Brooks is off base. Trump is a narcissist and is acting like a narcissist. It's that simple. People who support either candidate are largely doing it because their policies hurt that voter the least

It's got little to do with capitalism or a loss of morals in society. Politics has largely become a clown show and people largely ignore it to the extent possible.

The implication here is that were we more religious and moral we wouldn't have Trump as President. We could have Biden or Harris however you could make different criticisms of those two and so we are back at square one.

IMO the bigger problem began with 24/7 news editorializing and the need that brings for drama and click bait. Therefore, there is little actual "news" and it's all biased in one way or another. It's all divisive and that's what we now have, division.

We need transparency and accountability and not ideology and drama.

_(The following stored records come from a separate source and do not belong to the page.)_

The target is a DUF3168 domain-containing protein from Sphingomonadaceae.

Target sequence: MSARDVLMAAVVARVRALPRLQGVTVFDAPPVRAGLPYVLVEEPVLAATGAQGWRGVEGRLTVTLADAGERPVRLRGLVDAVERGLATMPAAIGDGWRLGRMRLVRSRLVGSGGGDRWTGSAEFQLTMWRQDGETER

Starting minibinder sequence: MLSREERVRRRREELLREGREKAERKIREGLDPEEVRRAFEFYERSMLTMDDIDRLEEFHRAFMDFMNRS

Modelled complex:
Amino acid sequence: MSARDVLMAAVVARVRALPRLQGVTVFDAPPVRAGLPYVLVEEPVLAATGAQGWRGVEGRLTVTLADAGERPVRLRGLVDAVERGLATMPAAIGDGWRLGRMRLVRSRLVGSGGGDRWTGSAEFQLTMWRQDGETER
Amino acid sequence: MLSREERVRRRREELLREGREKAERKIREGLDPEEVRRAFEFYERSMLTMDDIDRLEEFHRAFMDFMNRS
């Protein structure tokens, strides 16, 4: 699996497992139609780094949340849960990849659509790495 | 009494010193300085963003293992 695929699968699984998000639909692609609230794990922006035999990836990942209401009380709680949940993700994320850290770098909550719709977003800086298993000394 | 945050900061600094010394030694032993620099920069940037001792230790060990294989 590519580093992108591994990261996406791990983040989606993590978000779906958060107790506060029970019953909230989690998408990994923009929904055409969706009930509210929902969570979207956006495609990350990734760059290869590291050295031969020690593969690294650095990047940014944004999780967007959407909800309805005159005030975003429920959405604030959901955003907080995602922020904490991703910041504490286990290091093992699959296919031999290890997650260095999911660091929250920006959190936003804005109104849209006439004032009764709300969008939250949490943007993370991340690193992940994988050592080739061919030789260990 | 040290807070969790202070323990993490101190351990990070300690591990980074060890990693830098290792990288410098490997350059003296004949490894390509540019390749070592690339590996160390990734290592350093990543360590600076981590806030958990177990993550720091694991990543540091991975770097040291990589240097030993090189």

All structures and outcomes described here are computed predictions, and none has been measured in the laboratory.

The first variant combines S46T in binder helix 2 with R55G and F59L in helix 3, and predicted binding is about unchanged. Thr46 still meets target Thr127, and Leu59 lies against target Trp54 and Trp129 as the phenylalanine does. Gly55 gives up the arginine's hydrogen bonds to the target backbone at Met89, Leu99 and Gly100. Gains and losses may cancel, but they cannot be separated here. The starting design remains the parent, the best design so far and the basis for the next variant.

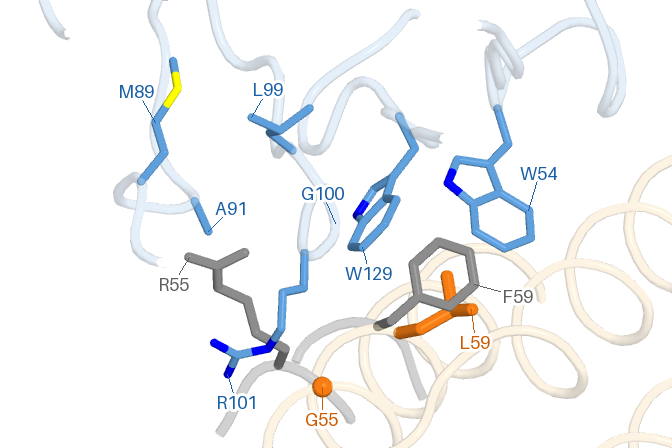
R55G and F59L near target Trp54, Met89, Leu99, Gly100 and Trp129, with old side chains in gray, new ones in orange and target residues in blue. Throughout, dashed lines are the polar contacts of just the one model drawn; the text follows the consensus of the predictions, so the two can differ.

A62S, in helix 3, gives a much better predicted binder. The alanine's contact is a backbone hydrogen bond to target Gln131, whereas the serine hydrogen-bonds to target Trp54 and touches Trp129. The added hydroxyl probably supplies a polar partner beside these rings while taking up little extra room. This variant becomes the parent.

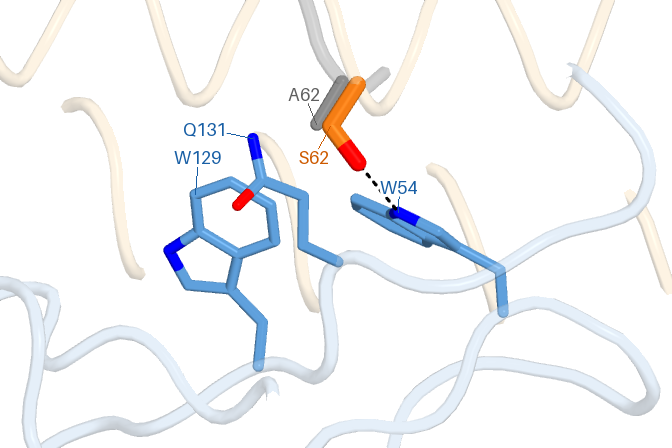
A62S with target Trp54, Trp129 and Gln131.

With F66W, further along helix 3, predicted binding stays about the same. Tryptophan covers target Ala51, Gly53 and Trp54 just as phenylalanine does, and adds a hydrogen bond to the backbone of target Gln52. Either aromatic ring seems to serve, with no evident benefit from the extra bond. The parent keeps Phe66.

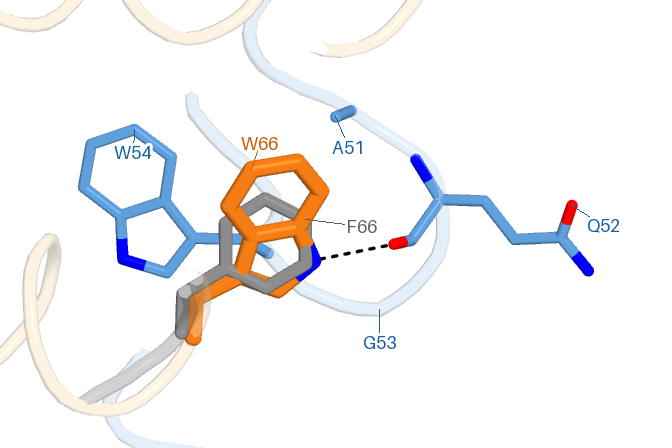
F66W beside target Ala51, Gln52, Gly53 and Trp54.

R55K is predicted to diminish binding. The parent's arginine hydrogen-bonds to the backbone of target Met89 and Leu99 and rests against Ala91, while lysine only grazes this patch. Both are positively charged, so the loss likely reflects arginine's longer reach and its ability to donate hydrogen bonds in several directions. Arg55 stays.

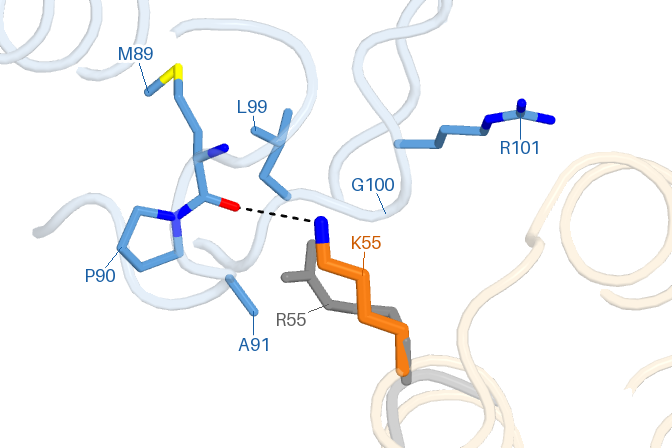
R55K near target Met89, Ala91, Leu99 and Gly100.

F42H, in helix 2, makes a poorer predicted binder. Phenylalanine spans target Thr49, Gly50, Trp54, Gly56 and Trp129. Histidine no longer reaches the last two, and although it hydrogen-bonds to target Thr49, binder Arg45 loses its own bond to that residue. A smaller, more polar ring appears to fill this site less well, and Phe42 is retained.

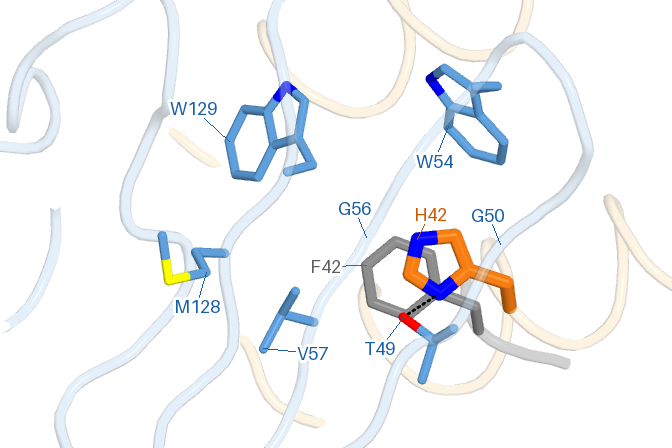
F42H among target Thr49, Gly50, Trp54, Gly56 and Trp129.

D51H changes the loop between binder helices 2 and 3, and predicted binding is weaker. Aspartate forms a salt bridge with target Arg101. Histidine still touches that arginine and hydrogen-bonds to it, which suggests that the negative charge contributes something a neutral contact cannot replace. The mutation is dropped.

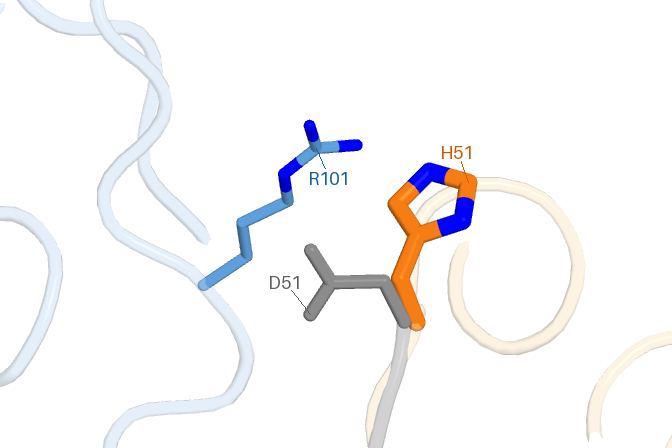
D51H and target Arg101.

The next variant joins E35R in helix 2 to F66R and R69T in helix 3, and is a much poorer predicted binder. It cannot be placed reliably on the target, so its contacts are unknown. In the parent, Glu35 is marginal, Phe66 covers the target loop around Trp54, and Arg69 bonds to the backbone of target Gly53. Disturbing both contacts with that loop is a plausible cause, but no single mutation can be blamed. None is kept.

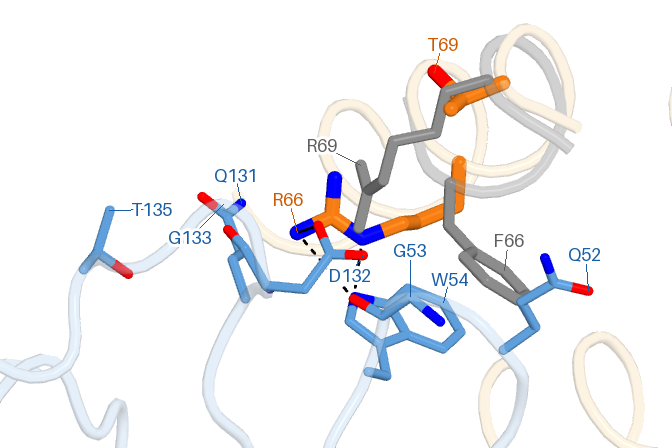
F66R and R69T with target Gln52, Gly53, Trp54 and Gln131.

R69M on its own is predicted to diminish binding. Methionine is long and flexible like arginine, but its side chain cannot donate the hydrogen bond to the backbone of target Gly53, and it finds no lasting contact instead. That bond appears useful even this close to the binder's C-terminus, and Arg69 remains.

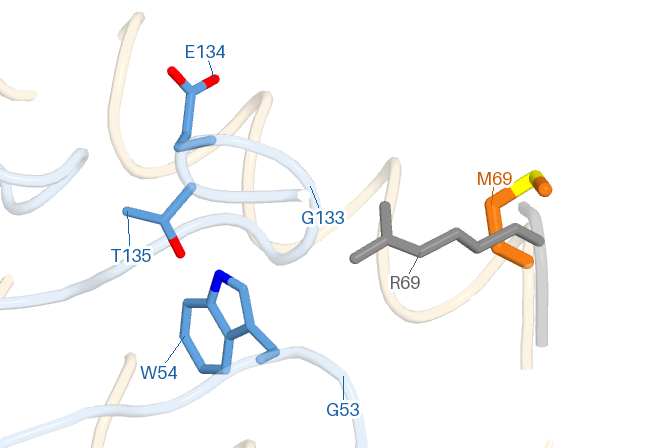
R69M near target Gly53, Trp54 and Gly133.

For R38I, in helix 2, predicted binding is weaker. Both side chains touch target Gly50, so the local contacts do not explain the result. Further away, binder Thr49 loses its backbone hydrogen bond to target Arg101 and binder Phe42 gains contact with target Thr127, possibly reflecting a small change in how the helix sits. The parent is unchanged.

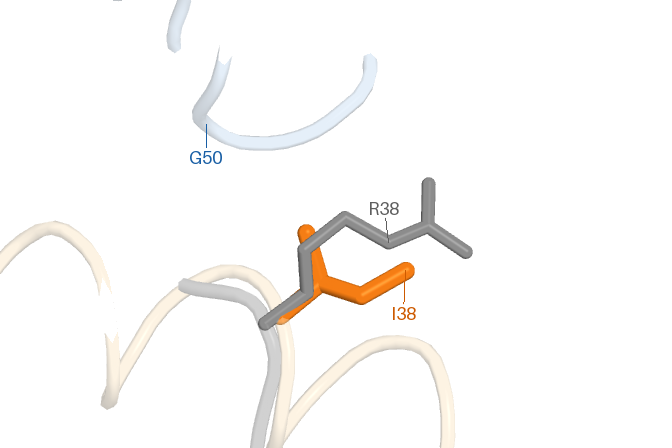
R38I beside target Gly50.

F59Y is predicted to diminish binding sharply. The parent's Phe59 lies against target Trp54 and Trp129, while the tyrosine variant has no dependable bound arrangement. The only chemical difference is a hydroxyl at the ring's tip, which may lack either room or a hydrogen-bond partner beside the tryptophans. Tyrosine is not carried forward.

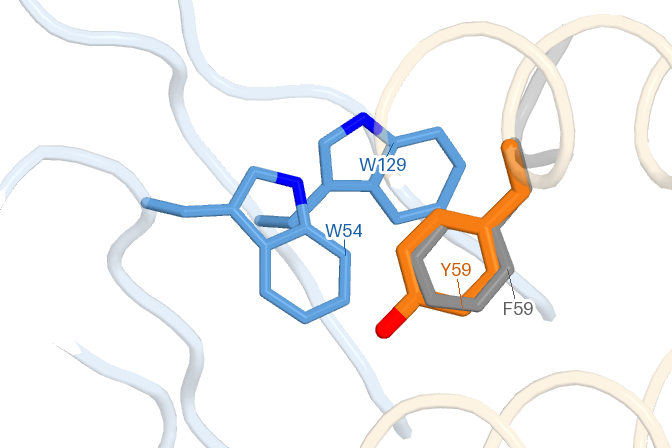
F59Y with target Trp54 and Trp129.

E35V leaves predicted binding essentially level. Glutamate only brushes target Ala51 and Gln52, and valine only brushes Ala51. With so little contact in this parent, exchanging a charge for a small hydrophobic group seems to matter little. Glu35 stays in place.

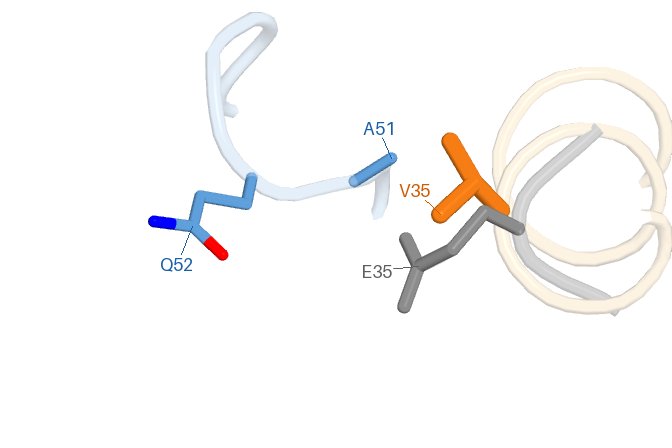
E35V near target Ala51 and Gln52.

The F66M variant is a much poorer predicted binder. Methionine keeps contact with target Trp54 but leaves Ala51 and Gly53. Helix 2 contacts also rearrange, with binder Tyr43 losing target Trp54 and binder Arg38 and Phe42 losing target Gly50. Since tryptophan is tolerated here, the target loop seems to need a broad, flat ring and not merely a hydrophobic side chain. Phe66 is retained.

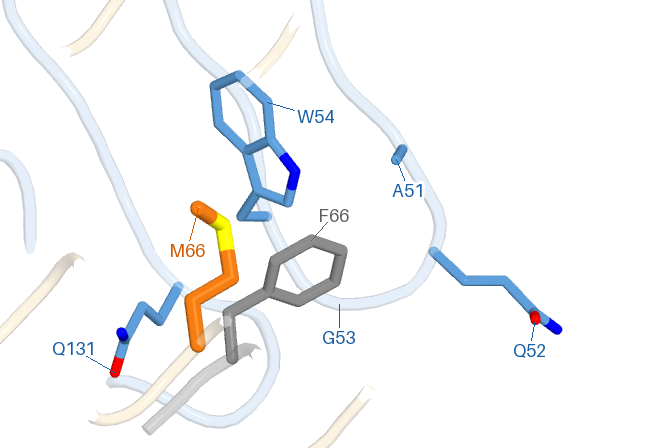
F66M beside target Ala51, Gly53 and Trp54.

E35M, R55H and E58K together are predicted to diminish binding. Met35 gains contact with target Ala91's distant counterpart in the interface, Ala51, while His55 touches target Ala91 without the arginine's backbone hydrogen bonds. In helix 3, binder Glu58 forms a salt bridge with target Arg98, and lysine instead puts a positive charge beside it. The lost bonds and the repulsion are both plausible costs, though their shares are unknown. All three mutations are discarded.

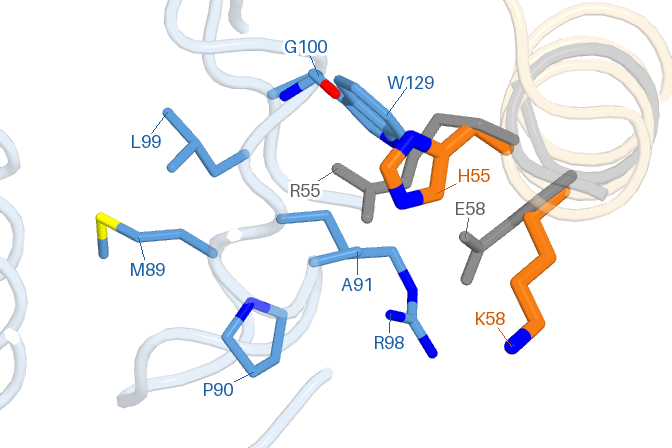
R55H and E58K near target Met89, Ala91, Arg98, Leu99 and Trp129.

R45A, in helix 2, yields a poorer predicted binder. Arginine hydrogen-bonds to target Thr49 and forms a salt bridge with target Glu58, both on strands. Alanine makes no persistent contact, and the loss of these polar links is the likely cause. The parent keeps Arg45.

Brooks article title says it's about people thinking Trump is "good" but nothing in the article backs that up.
 
People who support either candidate are largely doing it because their policies hurt that voter the least

Politics has largely become a clown show and people largely ignore it to the extent possible.

so we are back at square one.

It's all divisive and that's what we now have, division.

We need transparency and accountability and not ideology and drama.
I like your conclusions. They are on target.
 
Brooks is off base. Trump is a narcissist and is acting like a narcissist. It's that simple. People who support either candidate are largely doing it because their policies hurt that voter the least
Disagree. Trump policies are already hurting Trump voters. But that's largely OK with them, because the goal of the Trump voter is to hurt the OTHER Americans as much as possible. Look at his most popular moves - deporting legal aliens. Cancelling programs that people rely on. Regularly and publicly insulting all their enemies.
 
Disagree. Trump policies are already hurting Trump voters. But that's largely OK with them, because the goal of the Trump voter is to hurt the OTHER Americans as much as possible. Look at his most popular moves - deporting legal aliens. Cancelling programs that people rely on. Regularly and publicly insulting all their enemies.
That's all on Trump. That's not "why" they voted for him. That's just your spin on it. That's like me saying that people voted for Biden, not because they like inflation but because they wanted inflation to hurt everyone else.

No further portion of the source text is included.